Collected data:
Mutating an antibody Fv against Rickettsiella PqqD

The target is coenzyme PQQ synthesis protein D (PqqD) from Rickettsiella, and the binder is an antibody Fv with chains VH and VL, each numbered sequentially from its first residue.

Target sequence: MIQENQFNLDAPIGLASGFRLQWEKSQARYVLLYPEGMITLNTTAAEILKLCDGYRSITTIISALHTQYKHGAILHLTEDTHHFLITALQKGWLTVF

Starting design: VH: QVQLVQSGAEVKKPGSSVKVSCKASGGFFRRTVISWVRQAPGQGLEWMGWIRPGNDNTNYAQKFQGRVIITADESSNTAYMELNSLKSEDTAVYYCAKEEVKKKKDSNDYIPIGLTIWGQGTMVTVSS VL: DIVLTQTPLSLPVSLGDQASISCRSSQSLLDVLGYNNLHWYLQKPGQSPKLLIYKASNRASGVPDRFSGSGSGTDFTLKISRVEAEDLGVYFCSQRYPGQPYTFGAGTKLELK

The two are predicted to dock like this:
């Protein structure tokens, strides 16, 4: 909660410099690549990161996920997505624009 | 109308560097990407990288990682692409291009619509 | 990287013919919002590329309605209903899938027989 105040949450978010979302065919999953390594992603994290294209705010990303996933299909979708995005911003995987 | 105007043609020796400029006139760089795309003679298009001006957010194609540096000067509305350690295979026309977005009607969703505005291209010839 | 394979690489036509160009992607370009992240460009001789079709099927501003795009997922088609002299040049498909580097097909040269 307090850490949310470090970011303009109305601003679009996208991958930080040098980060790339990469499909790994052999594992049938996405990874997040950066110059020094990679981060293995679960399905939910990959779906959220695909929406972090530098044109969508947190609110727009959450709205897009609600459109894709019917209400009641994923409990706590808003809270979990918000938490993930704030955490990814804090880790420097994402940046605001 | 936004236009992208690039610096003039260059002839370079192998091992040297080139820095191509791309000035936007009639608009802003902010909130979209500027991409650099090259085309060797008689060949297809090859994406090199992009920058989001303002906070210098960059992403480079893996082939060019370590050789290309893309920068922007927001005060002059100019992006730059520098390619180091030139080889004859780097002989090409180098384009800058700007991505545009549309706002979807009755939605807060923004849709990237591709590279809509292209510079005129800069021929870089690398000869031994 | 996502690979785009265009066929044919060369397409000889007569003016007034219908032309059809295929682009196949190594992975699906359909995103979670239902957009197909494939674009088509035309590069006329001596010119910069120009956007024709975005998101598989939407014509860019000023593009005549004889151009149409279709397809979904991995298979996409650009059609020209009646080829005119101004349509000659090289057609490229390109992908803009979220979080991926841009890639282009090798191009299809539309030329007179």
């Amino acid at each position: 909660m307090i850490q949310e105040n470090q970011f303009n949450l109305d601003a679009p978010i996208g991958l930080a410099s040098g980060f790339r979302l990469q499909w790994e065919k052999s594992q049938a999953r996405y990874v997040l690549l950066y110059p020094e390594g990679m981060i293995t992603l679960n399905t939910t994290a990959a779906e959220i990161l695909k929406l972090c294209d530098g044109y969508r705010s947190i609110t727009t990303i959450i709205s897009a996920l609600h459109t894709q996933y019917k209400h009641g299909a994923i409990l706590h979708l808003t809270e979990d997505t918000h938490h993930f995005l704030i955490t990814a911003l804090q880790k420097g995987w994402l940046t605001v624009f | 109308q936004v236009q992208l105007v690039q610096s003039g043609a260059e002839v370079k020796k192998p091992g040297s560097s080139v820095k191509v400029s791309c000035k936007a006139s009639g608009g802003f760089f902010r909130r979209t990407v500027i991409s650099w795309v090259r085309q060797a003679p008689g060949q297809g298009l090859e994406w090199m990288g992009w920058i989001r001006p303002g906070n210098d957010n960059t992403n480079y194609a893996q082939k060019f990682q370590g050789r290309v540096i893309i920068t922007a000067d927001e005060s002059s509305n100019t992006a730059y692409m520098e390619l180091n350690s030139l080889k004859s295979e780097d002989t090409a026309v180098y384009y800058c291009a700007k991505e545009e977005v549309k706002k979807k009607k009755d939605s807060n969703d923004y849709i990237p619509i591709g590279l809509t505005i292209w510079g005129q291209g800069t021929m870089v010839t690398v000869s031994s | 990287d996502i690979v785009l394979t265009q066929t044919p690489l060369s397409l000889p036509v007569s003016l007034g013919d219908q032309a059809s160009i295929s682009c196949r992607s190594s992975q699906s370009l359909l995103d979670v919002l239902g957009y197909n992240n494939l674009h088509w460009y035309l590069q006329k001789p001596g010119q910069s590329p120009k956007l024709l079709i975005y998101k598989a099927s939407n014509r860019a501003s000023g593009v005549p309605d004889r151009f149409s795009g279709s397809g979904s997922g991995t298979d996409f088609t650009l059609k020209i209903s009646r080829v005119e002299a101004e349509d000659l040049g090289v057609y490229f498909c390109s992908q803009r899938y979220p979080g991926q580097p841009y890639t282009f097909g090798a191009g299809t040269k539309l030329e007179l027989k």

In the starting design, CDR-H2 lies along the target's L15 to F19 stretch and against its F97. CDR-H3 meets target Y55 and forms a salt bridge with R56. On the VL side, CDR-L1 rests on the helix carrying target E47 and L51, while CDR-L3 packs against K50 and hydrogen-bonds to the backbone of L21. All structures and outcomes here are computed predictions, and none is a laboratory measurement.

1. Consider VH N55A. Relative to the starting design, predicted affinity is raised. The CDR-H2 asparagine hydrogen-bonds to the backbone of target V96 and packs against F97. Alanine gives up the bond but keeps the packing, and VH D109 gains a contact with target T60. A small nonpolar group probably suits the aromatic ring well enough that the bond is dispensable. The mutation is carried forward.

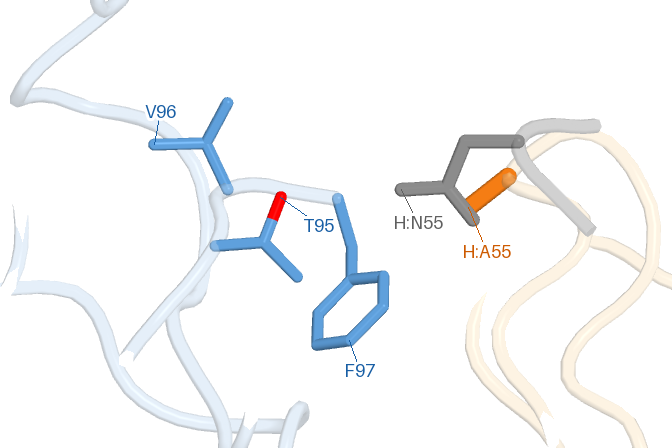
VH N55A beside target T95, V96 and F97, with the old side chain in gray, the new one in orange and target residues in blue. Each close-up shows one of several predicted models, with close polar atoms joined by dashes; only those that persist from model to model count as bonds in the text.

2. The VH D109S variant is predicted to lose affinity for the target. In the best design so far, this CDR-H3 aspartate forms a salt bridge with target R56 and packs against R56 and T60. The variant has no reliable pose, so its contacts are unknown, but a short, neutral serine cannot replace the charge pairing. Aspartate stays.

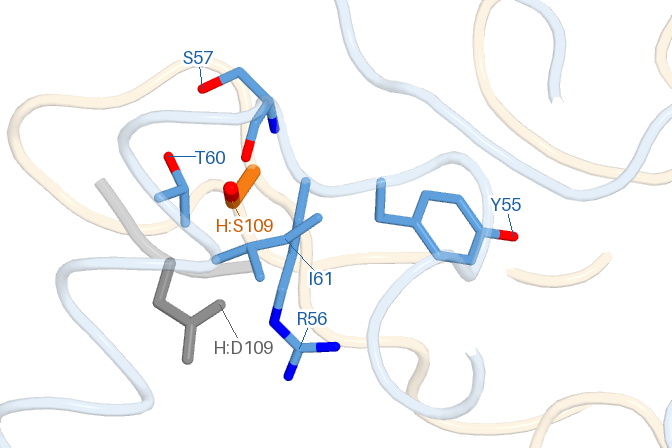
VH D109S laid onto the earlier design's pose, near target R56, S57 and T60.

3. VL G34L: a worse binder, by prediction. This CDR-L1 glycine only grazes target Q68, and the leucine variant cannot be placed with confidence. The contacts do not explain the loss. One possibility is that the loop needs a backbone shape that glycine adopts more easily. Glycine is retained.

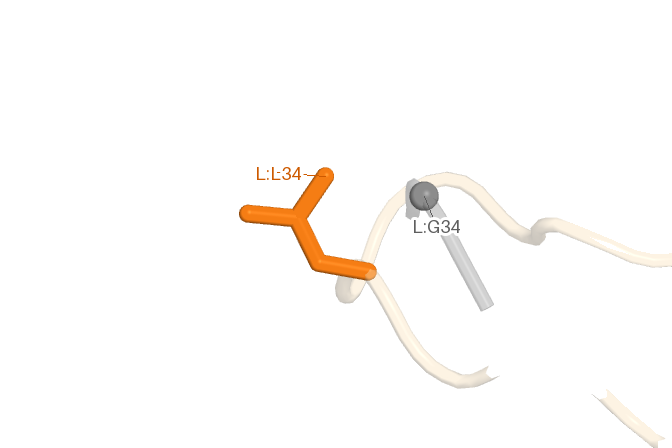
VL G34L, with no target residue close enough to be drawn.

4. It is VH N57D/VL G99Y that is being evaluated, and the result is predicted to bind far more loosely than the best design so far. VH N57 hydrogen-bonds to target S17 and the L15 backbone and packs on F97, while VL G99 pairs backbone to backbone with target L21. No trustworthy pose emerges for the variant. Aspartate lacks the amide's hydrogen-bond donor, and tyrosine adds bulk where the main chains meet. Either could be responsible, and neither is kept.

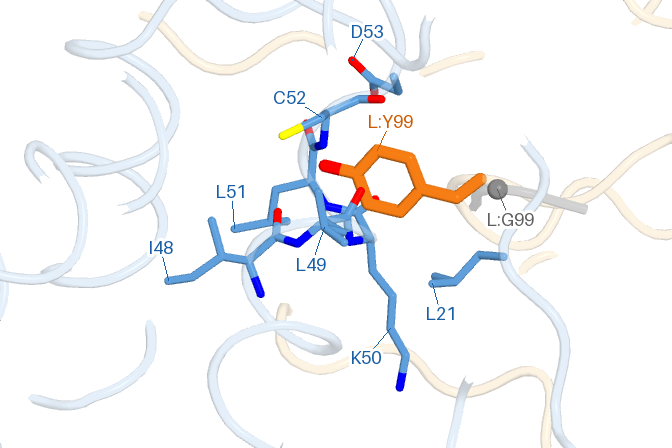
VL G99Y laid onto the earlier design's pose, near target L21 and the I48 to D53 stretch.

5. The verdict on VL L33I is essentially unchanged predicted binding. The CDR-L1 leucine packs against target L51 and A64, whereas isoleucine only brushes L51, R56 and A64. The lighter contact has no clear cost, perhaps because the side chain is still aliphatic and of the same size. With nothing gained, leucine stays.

◆ **Goal of the exercise**
Your job is to transcribe the records exactly and in full. Pictures are not part of the copy.

◆ **Output of the task**
Mutating an antibody Fv against Rickettsiella PqqD

The target is coenzyme PQQ synthesis protein D (PqqD) from Rickettsiella, and the binder is an antibody Fv with chains VH and VL, each numbered sequentially from its first residue.

Target sequence: MIQENQFNLDAPIGLASGFRLQWEKSQARYVLLYPEGMITLNTTAAEILKLCDGYRSITTIISALHTQYKHGAILHLTEDTHHFLITALQKGWLTVF

Starting design: VH: QVQLVQSGAEVKKPGSSVKVSCKASGGFFRRTVISWVRQAPGQGLEWMGWIRPGNDNTNYAQKFQGRVIITADESSNTAYMELNSLKSEDTAVYYCAKEEVKKKKDSNDYIPIGLTIWGQGTMVTVSS VL: DIVLTQTPLSLPVSLGDQASISCRSSQSLLDVLGYNNLHWYLQKPGQSPKLLIYKASNRASGVPDRFSGSGSGTDFTLKISRVEAEDLGVYFCSQRYPGQPYTFGAGTKLELK

The two are predicted to dock like this:
């Protein structure tokens, strides 16, 4: 909660410099690549990161996920997505624009 | 109308560097990407990288990682692409291009619509 | 990287013919919002590329309605209903899938027989 105040949450978010979302065919999953390594992603994290294209705010990303996933299909979708995005911003995987 | 105007043609020796400029006139760089795309003679298009001006957010194609540096000067509305350690295979026309977005009607969703505005291209010839 | 394979690489036509160009992607370009992240460009001789079709099927501003795009997922088609002299040049498909580097097909040269 307090850490949310470090970011303009109305601003679009996208991958930080040098980060790339990469499909790994052999594992049938996405990874997040950066110059020094990679981060293995679960399905939910990959779906959220695909929406972090530098044109969508947190609110727009959450709205897009609600459109894709019917209400009641994923409990706590808003809270979990918000938490993930704030955490990814804090880790420097994402940046605001 | 936004236009992208690039610096003039260059002839370079192998091992040297080139820095191509791309000035936007009639608009802003902010909130979209500027991409650099090259085309060797008689060949297809090859994406090199992009920058989001303002906070210098960059992403480079893996082939060019370590050789290309893309920068922007927001005060002059100019992006730059520098390619180091030139080889004859780097002989090409180098384009800058700007991505545009549309706002979807009755939605807060923004849709990237591709590279809509292209510079005129800069021929870089690398000869031994 | 996502690979785009265009066929044919060369397409000889007569003016007034219908032309059809295929682009196949190594992975699906359909995103979670239902957009197909494939674009088509035309590069006329001596010119910069120009956007024709975005998101598989939407014509860019000023593009005549004889151009149409279709397809979904991995298979996409650009059609020209009646080829005119101004349509000659090289057609490229390109992908803009979220979080991926841009890639282009090798191009299809539309030329007179």
């Amino acid at each position: 909660m307090i850490q949310e105040n470090q970011f303009n949450l109305d601003a679009p978010i996208g991958l930080a410099s040098g980060f790339r979302l990469q499909w790994e065919k052999s594992q049938a999953r996405y990874v997040l690549l950066y110059p020094e390594g990679m981060i293995t992603l679960n399905t939910t994290a990959a779906e959220i990161l695909k929406l972090c294209d530098g044109y969508r705010s947190i609110t727009t990303i959450i709205s897009a996920l609600h459109t894709q996933y019917k209400h009641g299909a994923i409990l706590h979708l808003t809270e979990d997505t918000h938490h993930f995005l704030i955490t990814a911003l804090q880790k420097g995987w994402l940046t605001v624009f | 109308q936004v236009q992208l105007v690039q610096s003039g043609a260059e002839v370079k020796k192998p091992g040297s560097s080139v820095k191509v400029s791309c000035k936007a006139s009639g608009g802003f760089f902010r909130r979209t990407v500027i991409s650099w795309v090259r085309q060797a003679p008689g060949q297809g298009l090859e994406w090199m990288g992009w920058i989001r001006p303002g906070n210098d957010n960059t992403n480079y194609a893996q082939k060019f990682q370590g050789r290309v540096i893309i920068t922007a000067d927001e005060s002059s509305n100019t992006a730059y692409m520098e390619l180091n350690s030139l080889k004859s295979e780097d002989t090409a026309v180098y384009y800058c291009a700007k991505e545009e977005v549309k706002k979807k009607k009755d939605s807060n969703d923004y849709i990237p619509i591709g590279l809509t505005i292209w510079g005129q291209g800069t021929m870089v010839t690398v000869s031994s | 990287d996502i690979v785009l394979t265009q066929t044919p690489l060369s397409l000889p036509v007569s003016l007034g013919d219908q032309a059809s160009i295929s682009c196949r992607s190594s992975q699906s370009l359909l995103d979670v919002l239902g957009y197909n992240n494939l674009h088509w460009y035309l590069q006329k001789p001596g010119q910069s590329p120009k956007l024709l079709i975005y998101k598989a099927s939407n014509r860019a501003s000023g593009v005549p309605d004889r151009f149409s795009g279709s397809g979904s997922g991995t298979d996409f088609t650009l059609k020209i209903s009646r080829v005119e002299a101004e349509d000659l040049g090289v057609y490229f498909c390109s992908q803009r899938y979220p979080g991926q580097p841009y890639t282009f097909g090798a191009g299809t040269k539309l030329e007179l027989k």

In the starting design, CDR-H2 lies along the target's L15 to F19 stretch and against its F97. CDR-H3 meets target Y55 and forms a salt bridge with R56. On the VL side, CDR-L1 rests on the helix carrying target E47 and L51, while CDR-L3 packs against K50 and hydrogen-bonds to the backbone of L21. All structures and outcomes here are computed predictions, and none is a laboratory measurement.

1. Consider VH N55A. Relative to the starting design, predicted affinity is raised. The CDR-H2 asparagine hydrogen-bonds to the backbone of target V96 and packs against F97. Alanine gives up the bond but keeps the packing, and VH D109 gains a contact with target T60. A small nonpolar group probably suits the aromatic ring well enough that the bond is dispensable. The mutation is carried forward.

VH N55A beside target T95, V96 and F97, with the old side chain in gray, the new one in orange and target residues in blue. Each close-up shows one of several predicted models, with close polar atoms joined by dashes; only those that persist from model to model count as bonds in the text.

2. The VH D109S variant is predicted to lose affinity for the target. In the best design so far, this CDR-H3 aspartate forms a salt bridge with target R56 and packs against R56 and T60. The variant has no reliable pose, so its contacts are unknown, but a short, neutral serine cannot replace the charge pairing. Aspartate stays.

VH D109S laid onto the earlier design's pose, near target R56, S57 and T60.

3. VL G34L: a worse binder, by prediction. This CDR-L1 glycine only grazes target Q68, and the leucine variant cannot be placed with confidence. The contacts do not explain the loss. One possibility is that the loop needs a backbone shape that glycine adopts more easily. Glycine is retained.

VL G34L, with no target residue close enough to be drawn.

4. It is VH N57D/VL G99Y that is being evaluated, and the result is predicted to bind far more loosely than the best design so far. VH N57 hydrogen-bonds to target S17 and the L15 backbone and packs on F97, while VL G99 pairs backbone to backbone with target L21. No trustworthy pose emerges for the variant. Aspartate lacks the amide's hydrogen-bond donor, and tyrosine adds bulk where the main chains meet. Either could be responsible, and neither is kept.

VL G99Y laid onto the earlier design's pose, near target L21 and the I48 to D53 stretch.

5. The verdict on VL L33I is essentially unchanged predicted binding. The CDR-L1 leucine packs against target L51 and A64, whereas isoleucine only brushes L51, R56 and A64. The lighter contact has no clear cost, perhaps because the side chain is still aliphatic and of the same size. With nothing gained, leucine stays.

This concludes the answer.